Turning Website Data Into Marketing Decisions
Every marketing team eventually ends up with more data than they know what to do with. Google Analytics, ad platform dashboards, email open rates, heatmaps, conversion funnels — the tools are everywhere, and most of them are free or cheap. The hard part was never collecting data. The hard part is turning that data into a decision someone is actually willing to act on.
Working as a Digital Analyst taught me something that isn't obvious from the outside: analytics work is less about numbers and more about asking better questions before you ever open a dashboard. A report full of metrics with no clear question behind it just produces noise. A focused question — "why did conversions drop on mobile last week?" — turns the same dashboard into a diagnostic tool.
Start with the decision, not the dashboard
It's tempting to open an analytics tool and start exploring — click through traffic sources, scroll through session recordings, check bounce rates on a whim. This feels productive, but it rarely leads anywhere useful. The more effective approach is to start with a decision that actually needs to be made: Should we increase budget on this campaign? Is this landing page underperforming enough to redesign?
Once you know the decision, the data you need becomes obvious. You're no longer drowning in metrics — you're looking for three or four specific numbers that answer a specific question. This single shift, from "let's look at the data" to "let's answer this question," is the difference between analytics that gets used and analytics that gets ignored in a slide deck.
Vanity metrics feel good and mean very little
Page views, followers, impressions — these numbers are easy to report and easy to feel proud of, but they rarely connect to outcomes a business actually cares about: revenue, qualified leads, retained customers. Part of good analytics work is having the discipline to separate metrics that look impressive from metrics that are actually diagnostic.

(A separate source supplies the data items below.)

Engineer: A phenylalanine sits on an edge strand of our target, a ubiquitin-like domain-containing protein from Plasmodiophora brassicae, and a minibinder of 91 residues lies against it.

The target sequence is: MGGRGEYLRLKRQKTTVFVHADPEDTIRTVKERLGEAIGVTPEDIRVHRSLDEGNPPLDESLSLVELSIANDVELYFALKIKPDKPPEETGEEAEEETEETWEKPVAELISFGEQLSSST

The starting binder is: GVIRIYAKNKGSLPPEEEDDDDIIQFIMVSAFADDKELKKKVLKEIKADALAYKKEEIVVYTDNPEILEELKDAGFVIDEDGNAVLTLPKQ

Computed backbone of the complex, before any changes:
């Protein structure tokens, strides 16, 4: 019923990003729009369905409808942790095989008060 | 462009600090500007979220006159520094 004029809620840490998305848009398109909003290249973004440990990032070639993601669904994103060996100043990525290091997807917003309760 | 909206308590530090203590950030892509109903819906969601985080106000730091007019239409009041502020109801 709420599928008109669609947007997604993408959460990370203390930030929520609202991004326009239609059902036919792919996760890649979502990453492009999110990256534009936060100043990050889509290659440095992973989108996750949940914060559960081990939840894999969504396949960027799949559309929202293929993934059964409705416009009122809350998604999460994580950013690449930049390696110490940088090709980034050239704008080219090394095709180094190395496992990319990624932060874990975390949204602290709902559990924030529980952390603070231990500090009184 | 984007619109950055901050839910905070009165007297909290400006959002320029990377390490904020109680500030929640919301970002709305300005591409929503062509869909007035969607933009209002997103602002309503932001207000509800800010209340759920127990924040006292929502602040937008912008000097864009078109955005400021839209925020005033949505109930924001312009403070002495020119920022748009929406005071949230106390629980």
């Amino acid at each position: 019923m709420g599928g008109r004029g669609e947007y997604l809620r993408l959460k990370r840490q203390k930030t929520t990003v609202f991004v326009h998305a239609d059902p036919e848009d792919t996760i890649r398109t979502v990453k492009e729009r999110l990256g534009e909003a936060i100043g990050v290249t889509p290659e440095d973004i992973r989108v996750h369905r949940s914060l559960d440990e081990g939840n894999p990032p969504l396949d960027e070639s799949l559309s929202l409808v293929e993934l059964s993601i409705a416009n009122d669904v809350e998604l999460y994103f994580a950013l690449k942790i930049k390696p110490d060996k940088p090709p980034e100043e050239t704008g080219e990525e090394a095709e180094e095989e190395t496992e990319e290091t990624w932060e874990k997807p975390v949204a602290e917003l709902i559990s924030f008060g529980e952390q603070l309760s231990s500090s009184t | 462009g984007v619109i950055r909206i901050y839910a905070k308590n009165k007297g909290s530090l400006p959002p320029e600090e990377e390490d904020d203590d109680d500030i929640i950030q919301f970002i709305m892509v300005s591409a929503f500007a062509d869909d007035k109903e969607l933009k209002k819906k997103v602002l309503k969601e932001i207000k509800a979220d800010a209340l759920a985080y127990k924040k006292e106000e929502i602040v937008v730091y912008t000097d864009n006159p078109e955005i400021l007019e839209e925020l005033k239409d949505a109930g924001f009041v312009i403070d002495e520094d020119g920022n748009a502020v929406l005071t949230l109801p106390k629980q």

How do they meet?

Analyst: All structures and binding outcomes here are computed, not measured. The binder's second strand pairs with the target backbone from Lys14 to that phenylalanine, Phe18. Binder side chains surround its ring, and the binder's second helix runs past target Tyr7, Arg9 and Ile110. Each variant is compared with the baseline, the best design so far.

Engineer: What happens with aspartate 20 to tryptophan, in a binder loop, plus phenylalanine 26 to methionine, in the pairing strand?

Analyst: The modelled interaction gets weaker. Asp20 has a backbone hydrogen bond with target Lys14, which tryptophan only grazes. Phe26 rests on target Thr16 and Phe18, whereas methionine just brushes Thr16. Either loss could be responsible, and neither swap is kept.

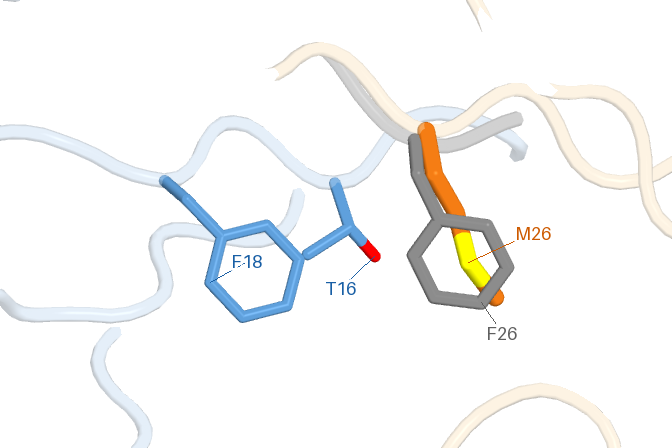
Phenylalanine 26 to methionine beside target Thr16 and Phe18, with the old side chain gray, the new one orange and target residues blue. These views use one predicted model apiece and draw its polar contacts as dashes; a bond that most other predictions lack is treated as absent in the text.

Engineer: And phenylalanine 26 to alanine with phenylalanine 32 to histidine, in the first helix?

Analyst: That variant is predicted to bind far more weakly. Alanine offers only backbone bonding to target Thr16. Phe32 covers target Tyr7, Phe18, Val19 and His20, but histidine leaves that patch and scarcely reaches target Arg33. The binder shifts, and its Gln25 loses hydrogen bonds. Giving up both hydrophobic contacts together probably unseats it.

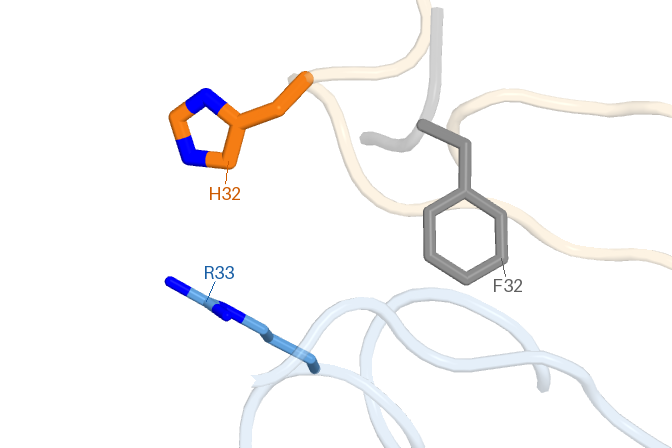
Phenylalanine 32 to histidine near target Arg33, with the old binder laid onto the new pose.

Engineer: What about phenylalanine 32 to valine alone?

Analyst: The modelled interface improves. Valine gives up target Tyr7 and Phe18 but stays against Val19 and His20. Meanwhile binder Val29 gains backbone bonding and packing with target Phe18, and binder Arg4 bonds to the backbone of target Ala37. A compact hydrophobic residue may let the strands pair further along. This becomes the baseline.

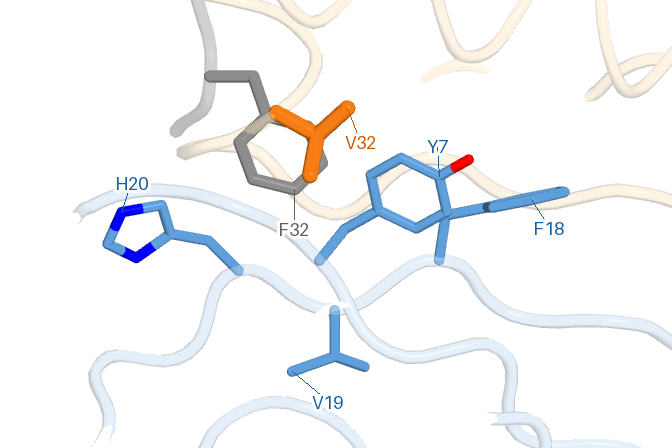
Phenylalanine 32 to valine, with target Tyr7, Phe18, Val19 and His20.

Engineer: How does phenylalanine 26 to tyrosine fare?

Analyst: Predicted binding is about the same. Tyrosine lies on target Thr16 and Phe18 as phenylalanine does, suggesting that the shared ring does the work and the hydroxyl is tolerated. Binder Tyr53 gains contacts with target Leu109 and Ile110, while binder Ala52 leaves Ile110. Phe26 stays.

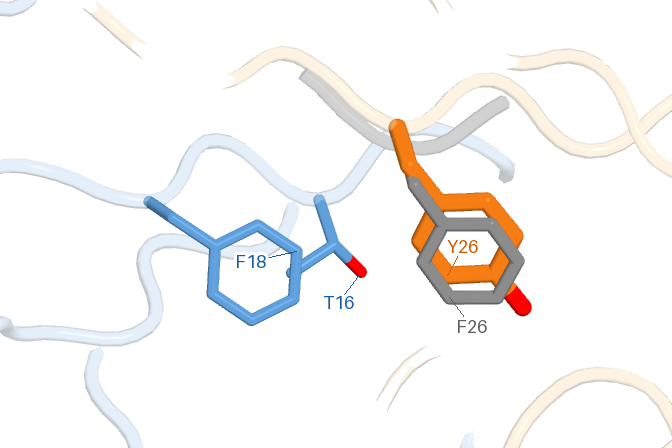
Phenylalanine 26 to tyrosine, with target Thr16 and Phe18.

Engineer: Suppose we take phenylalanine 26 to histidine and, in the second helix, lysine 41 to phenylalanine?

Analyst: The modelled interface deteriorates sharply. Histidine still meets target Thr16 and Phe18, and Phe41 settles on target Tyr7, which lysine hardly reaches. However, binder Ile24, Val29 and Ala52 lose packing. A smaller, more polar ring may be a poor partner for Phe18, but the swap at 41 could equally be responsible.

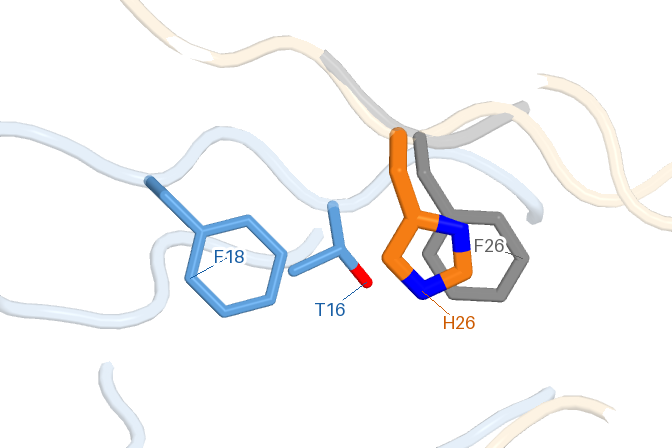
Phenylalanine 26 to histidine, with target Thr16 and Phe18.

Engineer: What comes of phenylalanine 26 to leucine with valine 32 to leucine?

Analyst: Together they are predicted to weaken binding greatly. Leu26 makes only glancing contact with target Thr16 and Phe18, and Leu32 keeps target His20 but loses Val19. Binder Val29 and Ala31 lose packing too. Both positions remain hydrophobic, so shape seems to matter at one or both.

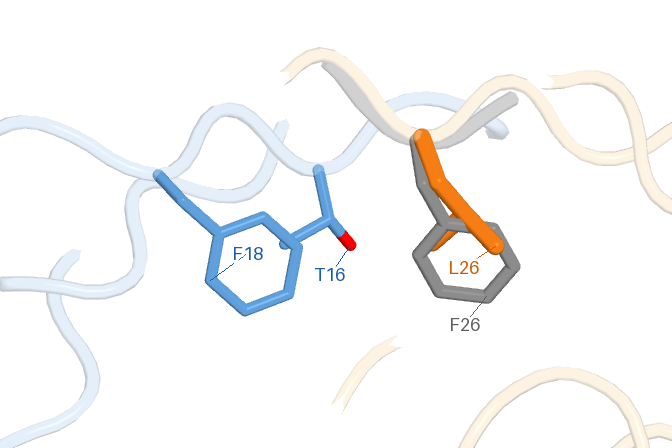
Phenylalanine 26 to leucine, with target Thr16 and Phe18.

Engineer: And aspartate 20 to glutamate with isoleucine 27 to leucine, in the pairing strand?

For most marketing efforts, the metrics that matter most are the ones closest to the business outcome: conversion rate, cost per acquisition, customer lifetime value, retention. Reporting should always work backward from the outcome, not forward from whatever data happens to be easiest to pull.
Segmentation reveals what averages hide
One of the most common analytics mistakes is looking only at aggregate numbers. "Our conversion rate is 2%" tells you almost nothing on its own. Is it 5% on desktop and 0.5% on mobile? Is one traffic source converting at three times the rate of another, but getting a fraction of the budget?
Averages smooth over exactly the information you need to make a decision. Segmenting data — by device, traffic source, geography, new versus returning visitors — almost always reveals a more specific, more actionable story than the headline number does.
Reporting is a communication problem, not just a data problem
A perfectly accurate report that nobody understands or acts on has failed at its job. Good reporting translates data into a narrative a non-analyst can follow: here's what happened, here's why it likely happened, here's what we recommend doing about it.
Stakeholders don't need to see every available metric — they need to know what to do next.
Data should shorten the distance between question and action
The real value of analytics isn't the dashboard itself — it's how much faster and more confidently a team can make decisions because the dashboard exists. If a stakeholder can glance at a report and immediately know what to change, that's a sign the reporting is actually working.
This is the lens I bring to every analytics project: not "what can we measure," but "what decision does this measurement need to support." Data tied to a real decision is one of the highest-leverage tools a marketing team has.